### EXERCISE DESCRIPTION:
Go through the data line by line. Copy each one holding the string "acetyltransferase".

Data extracted from a collection:
※
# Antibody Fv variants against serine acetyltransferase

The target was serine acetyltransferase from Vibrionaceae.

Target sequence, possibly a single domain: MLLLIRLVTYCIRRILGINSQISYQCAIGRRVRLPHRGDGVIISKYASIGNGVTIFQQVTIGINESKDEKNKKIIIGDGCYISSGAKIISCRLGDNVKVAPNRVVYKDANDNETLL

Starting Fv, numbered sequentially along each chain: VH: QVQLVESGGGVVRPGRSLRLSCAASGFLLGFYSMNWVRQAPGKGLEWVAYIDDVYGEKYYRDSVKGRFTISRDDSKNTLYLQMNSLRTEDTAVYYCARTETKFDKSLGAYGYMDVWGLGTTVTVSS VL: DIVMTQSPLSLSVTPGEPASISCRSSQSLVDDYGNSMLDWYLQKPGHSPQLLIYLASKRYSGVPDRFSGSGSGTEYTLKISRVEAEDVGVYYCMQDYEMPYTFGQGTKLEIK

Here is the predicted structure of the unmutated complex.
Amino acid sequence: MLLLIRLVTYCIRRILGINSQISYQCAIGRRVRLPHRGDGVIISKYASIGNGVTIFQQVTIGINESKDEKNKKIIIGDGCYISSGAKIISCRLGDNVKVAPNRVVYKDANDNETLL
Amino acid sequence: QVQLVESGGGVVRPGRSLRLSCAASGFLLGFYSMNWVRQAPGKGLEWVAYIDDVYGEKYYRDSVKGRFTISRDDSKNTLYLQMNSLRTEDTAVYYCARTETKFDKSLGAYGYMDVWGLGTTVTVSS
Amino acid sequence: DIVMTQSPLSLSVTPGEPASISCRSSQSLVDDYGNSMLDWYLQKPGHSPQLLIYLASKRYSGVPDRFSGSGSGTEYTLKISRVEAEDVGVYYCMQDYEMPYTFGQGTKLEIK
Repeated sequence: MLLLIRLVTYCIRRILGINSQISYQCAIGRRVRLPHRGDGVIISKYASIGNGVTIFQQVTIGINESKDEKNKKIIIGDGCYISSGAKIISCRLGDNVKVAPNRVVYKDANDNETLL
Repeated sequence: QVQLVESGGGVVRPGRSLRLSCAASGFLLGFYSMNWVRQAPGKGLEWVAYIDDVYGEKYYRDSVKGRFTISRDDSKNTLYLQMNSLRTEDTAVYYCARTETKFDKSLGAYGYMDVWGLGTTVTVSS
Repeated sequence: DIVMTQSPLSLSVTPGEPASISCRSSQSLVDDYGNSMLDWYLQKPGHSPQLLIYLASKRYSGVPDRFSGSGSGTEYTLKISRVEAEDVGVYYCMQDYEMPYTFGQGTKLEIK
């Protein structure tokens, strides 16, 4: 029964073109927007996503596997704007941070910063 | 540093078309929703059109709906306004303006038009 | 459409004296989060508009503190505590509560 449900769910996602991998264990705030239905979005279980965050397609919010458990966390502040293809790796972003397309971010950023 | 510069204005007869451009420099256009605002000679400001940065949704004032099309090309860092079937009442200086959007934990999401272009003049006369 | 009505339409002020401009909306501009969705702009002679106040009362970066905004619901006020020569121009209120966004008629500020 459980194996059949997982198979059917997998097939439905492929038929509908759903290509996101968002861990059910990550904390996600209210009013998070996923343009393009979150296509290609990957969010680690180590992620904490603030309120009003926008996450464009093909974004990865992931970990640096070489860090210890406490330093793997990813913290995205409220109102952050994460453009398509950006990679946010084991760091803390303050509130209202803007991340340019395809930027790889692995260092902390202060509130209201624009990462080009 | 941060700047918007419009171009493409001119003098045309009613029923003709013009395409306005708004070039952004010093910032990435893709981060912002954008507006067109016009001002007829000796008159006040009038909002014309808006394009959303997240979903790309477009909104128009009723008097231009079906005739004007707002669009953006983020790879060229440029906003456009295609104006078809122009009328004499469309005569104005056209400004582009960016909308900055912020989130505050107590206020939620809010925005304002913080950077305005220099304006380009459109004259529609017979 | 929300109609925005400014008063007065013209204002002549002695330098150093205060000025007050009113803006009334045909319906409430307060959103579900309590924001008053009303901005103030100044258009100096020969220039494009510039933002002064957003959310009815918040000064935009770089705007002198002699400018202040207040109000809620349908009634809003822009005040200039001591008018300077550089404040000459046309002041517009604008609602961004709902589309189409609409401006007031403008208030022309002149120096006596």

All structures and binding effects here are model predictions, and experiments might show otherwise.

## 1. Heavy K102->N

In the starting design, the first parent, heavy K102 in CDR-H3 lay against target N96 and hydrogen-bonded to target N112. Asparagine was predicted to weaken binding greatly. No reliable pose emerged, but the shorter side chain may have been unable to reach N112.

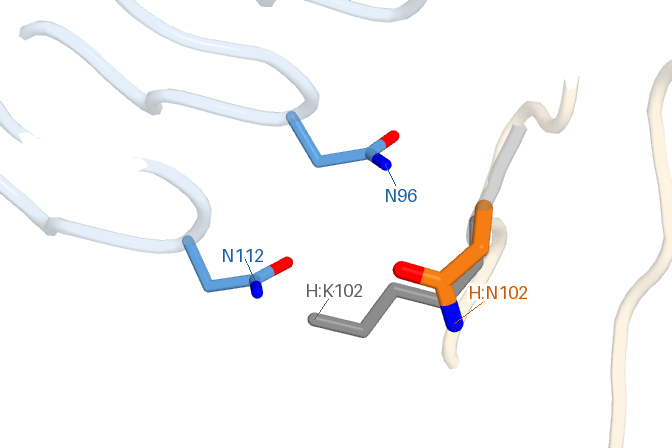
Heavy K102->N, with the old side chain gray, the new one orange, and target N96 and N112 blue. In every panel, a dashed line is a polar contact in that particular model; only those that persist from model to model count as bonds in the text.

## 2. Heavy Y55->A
※
### WRITTEN RESPONSE:
# Antibody Fv variants against serine acetyltransferase
The target was serine acetyltransferase from Vibrionaceae.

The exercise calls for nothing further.